專利名稱:一種sars冠狀病毒藥物靶點及其應用的制作方法
背景技術:
非典型肺炎(SARS)是由一種新發現的冠狀病毒(severe acuterespiratory syndrome associated coronavirus,Nidovirales;Coronaviridae;Coronavirus;Group 2 species)所引起。病毒的基因組由一條單鏈RNA組成,其中包含有14個開放式閱讀框(ORF)。目前已知病毒編碼的蛋白質包括脂雙層膜及其上的棒狀膜蛋白S、包膜蛋白E、膜糖蛋白M、以及膜內部衣殼蛋白N,以及一些蛋白酶和復制酶,然而大多數的ORF是否編碼蛋白質,以及他們的功能都不清楚(Rota PA,Oberste MS,The genome sequence ofthe ARS-associated coronavirus.Science.2003 May 30;300(5624)1399-404)。
ORF3a最近研究比較集中的SARS病毒基因之一。

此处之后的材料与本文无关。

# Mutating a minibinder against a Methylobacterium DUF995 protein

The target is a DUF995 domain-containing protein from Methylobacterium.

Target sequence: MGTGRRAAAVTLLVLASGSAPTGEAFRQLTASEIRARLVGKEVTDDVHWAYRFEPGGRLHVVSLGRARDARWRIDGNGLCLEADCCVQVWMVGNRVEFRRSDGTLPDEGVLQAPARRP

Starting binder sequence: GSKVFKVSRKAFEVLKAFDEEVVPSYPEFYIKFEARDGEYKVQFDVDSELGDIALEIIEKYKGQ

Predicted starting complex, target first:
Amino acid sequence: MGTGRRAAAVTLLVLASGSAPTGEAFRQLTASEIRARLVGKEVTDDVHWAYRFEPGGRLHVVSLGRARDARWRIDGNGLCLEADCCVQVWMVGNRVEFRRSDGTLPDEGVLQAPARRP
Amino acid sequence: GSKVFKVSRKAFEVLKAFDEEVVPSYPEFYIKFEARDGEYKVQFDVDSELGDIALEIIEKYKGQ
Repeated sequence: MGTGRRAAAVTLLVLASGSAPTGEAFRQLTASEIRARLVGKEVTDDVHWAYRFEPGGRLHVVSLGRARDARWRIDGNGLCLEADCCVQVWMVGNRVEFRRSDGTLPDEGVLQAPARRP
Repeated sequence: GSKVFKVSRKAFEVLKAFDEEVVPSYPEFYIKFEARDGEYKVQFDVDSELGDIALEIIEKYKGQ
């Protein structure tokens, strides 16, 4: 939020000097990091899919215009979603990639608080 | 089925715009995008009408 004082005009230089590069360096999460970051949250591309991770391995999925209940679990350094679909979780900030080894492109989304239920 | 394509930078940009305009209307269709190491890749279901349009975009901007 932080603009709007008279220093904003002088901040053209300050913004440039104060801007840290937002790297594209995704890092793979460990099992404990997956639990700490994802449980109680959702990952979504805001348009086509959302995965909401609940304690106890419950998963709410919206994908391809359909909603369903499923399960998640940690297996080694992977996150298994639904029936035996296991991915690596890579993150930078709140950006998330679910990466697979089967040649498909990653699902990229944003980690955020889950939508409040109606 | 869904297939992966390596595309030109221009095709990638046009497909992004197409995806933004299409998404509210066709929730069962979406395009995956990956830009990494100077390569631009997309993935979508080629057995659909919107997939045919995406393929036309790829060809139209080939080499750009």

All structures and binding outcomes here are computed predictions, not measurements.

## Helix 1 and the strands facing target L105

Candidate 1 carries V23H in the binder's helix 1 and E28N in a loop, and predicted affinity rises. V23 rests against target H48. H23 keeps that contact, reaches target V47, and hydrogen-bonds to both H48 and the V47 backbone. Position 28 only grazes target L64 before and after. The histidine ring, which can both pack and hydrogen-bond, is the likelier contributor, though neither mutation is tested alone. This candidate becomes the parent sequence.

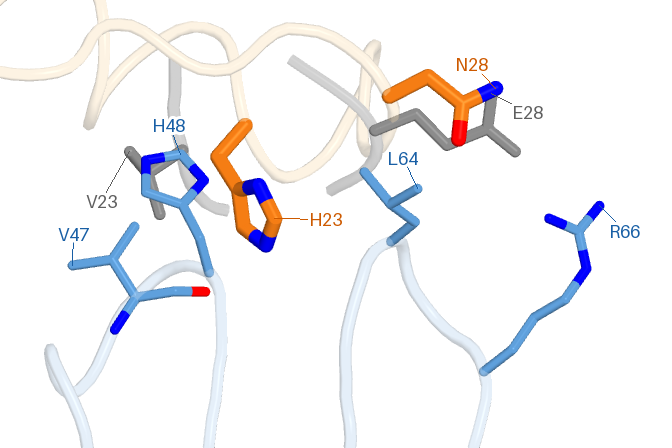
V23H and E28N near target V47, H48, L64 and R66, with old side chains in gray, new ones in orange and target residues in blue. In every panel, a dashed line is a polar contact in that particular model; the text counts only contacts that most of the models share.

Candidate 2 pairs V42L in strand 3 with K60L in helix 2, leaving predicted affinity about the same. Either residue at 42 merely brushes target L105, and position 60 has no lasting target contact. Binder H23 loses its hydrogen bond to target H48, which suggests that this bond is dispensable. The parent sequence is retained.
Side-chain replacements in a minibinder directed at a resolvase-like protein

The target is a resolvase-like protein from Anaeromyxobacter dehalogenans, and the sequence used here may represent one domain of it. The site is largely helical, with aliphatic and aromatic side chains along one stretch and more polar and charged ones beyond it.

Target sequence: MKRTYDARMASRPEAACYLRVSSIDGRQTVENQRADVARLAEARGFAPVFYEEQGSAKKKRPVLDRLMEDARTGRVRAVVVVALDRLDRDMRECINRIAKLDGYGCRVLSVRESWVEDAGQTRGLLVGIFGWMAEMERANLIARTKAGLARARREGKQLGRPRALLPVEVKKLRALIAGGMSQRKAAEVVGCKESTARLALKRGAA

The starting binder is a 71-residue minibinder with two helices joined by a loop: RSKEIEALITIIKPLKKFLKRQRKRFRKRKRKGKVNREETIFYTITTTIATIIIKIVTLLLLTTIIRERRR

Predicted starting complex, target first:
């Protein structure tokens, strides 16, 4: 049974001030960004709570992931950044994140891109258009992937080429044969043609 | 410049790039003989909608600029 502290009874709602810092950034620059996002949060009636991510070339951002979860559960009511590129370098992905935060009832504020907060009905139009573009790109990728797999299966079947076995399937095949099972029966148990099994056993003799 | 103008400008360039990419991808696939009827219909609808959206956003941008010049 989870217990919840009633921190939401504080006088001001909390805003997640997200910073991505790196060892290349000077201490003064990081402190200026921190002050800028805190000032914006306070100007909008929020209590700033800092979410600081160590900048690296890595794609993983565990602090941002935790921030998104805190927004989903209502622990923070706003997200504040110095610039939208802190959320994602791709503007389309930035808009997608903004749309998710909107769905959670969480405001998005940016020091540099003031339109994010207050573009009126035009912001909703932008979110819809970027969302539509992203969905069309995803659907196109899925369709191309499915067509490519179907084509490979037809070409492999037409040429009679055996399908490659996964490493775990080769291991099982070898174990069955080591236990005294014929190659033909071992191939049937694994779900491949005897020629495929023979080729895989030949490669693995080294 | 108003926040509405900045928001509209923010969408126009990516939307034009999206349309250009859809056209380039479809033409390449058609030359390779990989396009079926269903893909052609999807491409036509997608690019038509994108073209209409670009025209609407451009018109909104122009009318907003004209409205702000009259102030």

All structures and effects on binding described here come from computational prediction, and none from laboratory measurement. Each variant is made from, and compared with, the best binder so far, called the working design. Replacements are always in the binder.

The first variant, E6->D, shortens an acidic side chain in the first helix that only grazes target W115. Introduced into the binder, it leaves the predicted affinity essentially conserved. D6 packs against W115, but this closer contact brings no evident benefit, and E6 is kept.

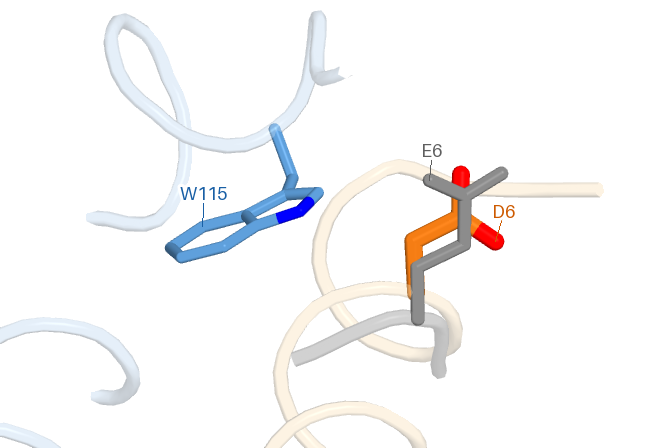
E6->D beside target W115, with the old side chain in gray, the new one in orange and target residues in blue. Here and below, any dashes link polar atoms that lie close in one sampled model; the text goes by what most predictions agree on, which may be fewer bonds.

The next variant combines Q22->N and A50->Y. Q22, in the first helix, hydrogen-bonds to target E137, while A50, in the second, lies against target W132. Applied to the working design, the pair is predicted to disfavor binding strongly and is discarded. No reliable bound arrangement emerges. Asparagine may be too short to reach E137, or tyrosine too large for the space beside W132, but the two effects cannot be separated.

ORF3a編碼了一個全長274個氨基酸的全新病毒蛋白,已有研究人員通過免疫印跡和蛋白質質譜的方法證明了這一病毒蛋白的存在,并推測其很可能是病毒的結構蛋白。通過生物信息學分析,該蛋白具有3個跨膜區,與其他已知蛋白的同源性很低(吳家睿,曾嶸等,申請號200310108604.X)。雖然通過很多不同的實驗方法都證明了3a蛋白的存在,但是關于這一蛋白功能的研究還很少,而現有的文獻都沒有能夠闡明該蛋白在病毒周期中的作用。(Naoto Ito,Eric C.Mossel,Krishna Narayanan,Vsevolod L.Popov,et al.,Severe acute respiratorysyndrome coronavirus 3a protein is a viral structural protein,2005,J.Virol.79,3182-3186)。同時,也未見有利用其全蛋白或者部分多肽序列作為抗原免疫動物的報道。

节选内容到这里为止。